To protect teenager’s self-esteem in the digital age, it’s essential that they are taught to think critically. The Self-Esteem Team do this in our classes by looking at agendas – whether that’s advertising, ‘free’ pornography, or the actions of others on social media. Promoting discussions around web content, pictures in magazines, or even politics, and encouraging children and young people to have their own opinions, allows them to question prevailing social narratives around gender, sexuality, success, and beauty, which often impact them perversely.
Normalising feeling talk
From an early age, society subconsciously tells children that their feelings aren’t valid. Girls are told to stop being ‘drama queens’ and boys to ‘man up’. Adults also have a tendency to assume that a lack of communication means everything is fine, because if they had a problem, they’d tell us; right? But there should be conversations which bridge the gap between silence and admitting to having a problem.

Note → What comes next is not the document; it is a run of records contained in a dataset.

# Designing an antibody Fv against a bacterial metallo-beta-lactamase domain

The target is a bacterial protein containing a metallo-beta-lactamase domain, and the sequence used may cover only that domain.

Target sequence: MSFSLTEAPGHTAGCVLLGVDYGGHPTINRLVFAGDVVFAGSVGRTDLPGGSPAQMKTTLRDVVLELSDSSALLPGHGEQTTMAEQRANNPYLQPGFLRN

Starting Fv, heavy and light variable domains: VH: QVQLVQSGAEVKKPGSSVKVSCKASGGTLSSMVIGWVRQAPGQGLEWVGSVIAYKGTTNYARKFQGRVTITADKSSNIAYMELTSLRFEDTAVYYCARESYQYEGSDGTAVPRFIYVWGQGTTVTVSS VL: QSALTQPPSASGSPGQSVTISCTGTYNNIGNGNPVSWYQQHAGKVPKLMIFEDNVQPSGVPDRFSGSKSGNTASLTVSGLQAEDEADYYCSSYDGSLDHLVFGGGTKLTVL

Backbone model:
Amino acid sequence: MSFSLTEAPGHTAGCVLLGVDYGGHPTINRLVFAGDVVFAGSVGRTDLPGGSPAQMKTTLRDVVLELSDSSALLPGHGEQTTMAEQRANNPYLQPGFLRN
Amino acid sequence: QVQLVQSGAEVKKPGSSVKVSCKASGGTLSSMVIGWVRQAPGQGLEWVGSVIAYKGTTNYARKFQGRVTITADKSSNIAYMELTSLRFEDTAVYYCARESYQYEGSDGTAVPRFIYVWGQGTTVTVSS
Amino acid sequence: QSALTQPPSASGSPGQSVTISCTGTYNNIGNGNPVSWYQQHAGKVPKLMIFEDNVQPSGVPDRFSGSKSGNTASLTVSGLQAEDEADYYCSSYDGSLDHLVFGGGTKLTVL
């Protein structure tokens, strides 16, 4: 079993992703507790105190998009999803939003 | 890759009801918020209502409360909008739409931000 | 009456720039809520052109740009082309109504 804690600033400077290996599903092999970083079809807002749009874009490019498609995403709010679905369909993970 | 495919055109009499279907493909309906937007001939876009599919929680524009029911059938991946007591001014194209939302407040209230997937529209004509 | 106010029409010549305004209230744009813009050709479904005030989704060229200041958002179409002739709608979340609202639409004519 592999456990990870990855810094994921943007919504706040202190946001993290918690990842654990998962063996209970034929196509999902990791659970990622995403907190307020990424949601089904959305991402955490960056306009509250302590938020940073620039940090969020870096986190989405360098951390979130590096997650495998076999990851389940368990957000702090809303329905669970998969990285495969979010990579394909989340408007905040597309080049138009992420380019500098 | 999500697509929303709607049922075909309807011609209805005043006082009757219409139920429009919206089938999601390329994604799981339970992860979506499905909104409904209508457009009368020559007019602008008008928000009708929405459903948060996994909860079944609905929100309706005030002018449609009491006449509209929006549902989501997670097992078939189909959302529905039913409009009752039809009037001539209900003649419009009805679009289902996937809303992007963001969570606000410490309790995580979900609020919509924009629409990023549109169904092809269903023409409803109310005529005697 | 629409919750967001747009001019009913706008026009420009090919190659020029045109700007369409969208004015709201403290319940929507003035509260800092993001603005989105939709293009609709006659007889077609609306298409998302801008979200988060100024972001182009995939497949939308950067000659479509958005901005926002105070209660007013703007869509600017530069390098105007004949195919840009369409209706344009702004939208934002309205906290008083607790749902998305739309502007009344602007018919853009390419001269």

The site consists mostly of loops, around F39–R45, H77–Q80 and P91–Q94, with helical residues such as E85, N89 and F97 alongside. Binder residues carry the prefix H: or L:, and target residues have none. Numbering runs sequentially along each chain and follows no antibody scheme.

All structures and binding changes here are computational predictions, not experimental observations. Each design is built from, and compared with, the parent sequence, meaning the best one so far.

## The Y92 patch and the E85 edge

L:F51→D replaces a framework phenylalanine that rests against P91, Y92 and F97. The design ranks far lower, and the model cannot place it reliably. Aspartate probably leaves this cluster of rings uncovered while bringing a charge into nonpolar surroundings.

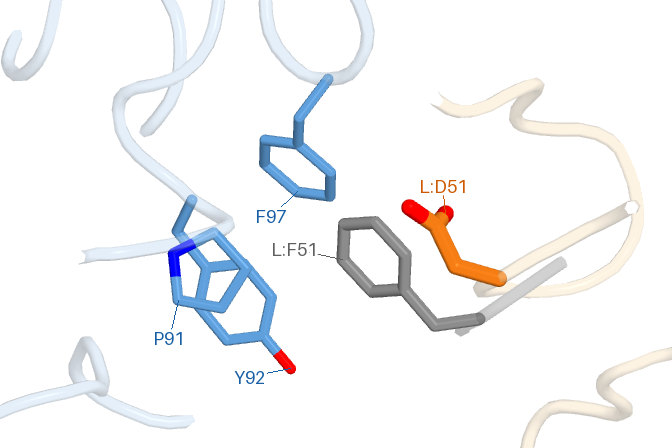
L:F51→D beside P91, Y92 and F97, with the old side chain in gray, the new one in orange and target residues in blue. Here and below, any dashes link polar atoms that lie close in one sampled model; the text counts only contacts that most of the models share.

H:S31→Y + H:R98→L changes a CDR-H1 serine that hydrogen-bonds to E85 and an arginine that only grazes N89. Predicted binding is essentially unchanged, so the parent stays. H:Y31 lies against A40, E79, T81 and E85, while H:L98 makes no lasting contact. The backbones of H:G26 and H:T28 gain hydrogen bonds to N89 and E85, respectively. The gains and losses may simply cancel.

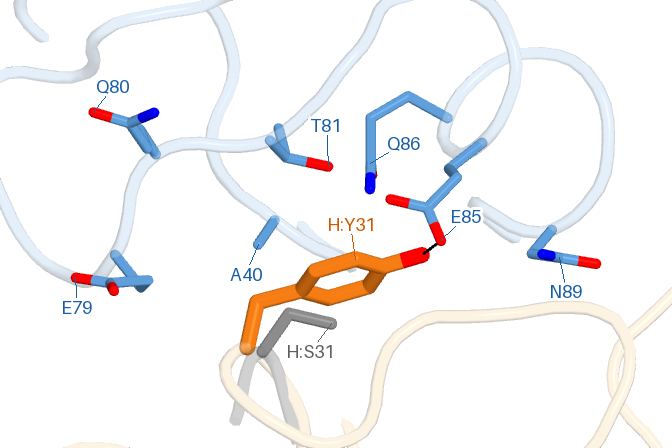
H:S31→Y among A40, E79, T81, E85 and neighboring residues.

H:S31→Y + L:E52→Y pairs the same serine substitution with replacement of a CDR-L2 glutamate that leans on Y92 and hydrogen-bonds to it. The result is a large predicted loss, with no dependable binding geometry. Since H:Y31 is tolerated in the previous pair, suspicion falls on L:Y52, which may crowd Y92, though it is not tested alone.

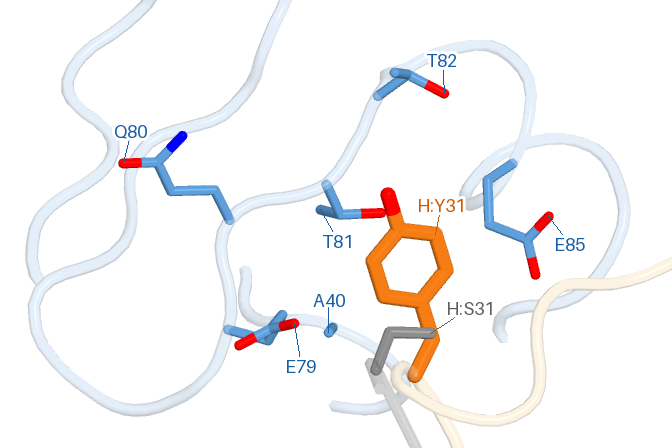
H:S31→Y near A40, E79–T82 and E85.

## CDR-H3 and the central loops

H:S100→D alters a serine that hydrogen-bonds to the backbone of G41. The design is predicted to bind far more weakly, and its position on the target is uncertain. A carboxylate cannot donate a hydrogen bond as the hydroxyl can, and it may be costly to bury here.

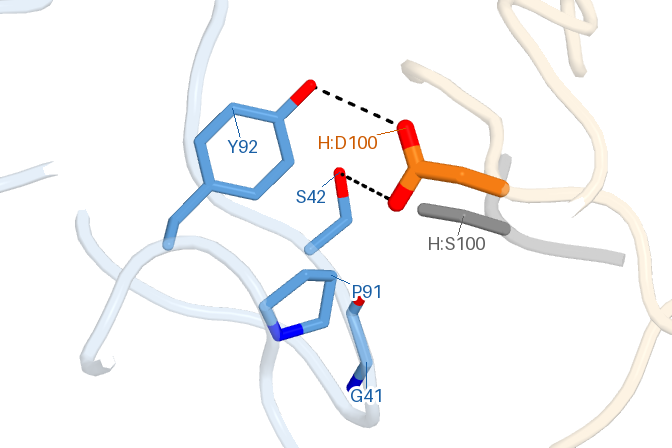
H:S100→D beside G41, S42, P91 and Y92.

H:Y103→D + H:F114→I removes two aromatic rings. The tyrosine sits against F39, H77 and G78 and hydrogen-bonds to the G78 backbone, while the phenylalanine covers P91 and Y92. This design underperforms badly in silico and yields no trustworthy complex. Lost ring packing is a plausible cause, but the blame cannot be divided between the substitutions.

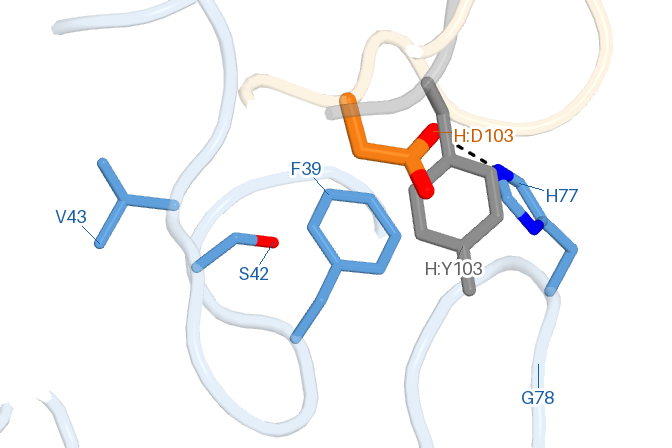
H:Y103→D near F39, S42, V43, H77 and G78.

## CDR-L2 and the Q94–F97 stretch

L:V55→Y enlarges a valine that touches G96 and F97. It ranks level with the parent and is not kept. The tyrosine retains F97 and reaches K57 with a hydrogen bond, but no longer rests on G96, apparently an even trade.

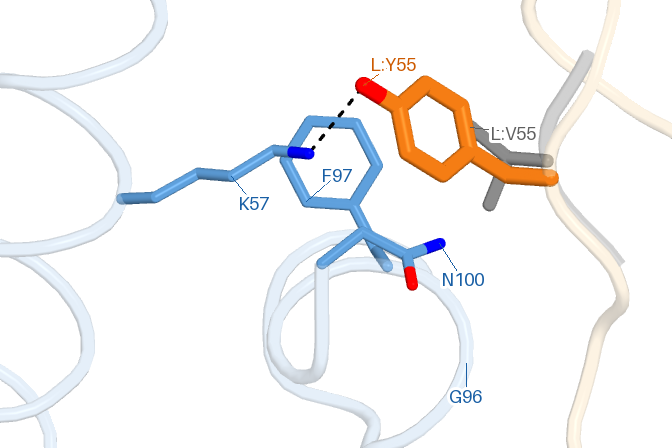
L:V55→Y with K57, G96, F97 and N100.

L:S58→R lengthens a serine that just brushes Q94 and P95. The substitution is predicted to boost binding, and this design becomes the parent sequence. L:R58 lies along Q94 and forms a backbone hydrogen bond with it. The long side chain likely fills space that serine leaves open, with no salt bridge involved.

It’s a huge thing, in our stigma-ridden culture, to confess to struggling with your mental health, but it’s much easier in an environment where everyone has been encouraged and given permission to discuss their emotions. Children need to be taught emotional vocabulary from an early age.

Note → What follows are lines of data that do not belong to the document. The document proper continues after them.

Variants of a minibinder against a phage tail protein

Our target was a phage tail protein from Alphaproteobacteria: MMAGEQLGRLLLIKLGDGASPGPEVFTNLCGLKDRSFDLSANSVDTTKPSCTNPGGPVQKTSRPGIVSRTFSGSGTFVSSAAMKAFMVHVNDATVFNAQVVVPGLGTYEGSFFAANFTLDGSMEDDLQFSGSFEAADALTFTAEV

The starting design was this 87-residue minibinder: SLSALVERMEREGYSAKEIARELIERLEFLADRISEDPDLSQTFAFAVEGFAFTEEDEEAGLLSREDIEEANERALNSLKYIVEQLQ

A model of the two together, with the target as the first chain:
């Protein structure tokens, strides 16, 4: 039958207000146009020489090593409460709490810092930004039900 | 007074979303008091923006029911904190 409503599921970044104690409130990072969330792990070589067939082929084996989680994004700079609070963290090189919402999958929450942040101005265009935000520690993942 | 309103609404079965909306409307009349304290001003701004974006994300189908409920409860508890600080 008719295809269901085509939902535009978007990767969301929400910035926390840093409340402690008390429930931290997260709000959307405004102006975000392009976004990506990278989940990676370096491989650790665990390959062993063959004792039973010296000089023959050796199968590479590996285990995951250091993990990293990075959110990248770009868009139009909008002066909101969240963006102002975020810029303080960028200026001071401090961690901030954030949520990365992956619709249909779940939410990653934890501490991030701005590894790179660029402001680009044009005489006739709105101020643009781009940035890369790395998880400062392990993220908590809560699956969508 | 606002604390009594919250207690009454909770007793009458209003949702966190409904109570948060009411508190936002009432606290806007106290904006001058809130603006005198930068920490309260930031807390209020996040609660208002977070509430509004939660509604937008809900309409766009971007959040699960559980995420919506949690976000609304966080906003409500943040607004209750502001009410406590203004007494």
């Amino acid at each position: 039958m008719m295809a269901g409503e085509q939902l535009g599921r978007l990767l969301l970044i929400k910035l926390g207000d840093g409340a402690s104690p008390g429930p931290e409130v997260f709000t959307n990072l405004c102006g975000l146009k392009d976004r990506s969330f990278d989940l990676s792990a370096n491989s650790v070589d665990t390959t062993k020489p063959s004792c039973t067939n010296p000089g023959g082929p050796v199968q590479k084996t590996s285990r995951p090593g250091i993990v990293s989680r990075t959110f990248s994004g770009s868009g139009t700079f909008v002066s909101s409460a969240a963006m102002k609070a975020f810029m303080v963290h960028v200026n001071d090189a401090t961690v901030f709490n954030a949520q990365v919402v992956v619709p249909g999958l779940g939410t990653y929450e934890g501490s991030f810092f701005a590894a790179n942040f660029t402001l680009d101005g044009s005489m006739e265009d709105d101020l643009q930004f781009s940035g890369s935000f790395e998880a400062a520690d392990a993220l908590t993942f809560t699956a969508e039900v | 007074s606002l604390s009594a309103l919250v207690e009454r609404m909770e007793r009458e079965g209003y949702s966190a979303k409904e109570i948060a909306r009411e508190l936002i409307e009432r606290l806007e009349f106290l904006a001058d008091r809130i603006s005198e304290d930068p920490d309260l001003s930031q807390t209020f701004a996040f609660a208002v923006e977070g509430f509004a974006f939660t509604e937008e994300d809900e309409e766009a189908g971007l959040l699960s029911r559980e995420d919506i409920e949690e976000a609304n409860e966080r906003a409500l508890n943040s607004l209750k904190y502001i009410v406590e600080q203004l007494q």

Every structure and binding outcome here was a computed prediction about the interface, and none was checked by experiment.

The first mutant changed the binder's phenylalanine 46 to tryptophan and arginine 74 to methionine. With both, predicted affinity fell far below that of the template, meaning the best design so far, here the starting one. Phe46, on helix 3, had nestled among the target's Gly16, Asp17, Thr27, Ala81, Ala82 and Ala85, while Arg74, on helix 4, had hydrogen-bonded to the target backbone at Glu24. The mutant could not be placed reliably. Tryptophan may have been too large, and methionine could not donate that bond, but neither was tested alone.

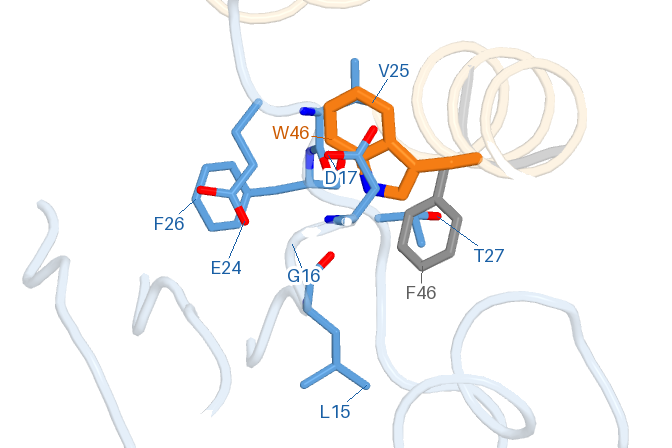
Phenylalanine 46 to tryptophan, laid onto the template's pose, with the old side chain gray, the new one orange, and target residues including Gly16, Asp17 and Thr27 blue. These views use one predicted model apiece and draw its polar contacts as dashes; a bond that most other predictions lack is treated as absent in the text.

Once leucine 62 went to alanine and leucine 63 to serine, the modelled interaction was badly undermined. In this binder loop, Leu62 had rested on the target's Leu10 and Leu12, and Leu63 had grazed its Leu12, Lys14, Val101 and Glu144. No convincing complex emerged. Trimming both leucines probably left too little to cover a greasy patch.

One primary school that The Self-Esteem Team recently visited demonstrated to primary school children what was happening in their brain when they were angry by using glitter in a jar. The children, who were only aged five, then talked about experiencing ‘glitter brain’. Since they were able to communicate how they were feeling, they were less likely to lash out or have a temper tantrum.
In secondary schools, it’s important that teens realise that talking about feelings isn’t something you just do with the school counsellor when times are tough. Many schools have found safe and innovative ways to implement peer-mentoring systems. In the classroom, teachers can (and in my experience, do) strive to create an environment where everyone’s opinion is heard and valid, there is no question too ‘stupid’ to ask, and no one is ridiculed for expressing how they feel.
Natasha Devon MBE is a writer, campaigner & pundit. She is co-founder of the Self Esteem Team (until Sept 2017) & the Body Gossip Education Programme, both working in schools to help teenagers, their parents, and teachers with mental health & body image challenges. She advises politicians on mental health, education, and young people’s rights. In 2016, the Sunday Times and Debrett’s named Natasha one of the 20 most influential people in education.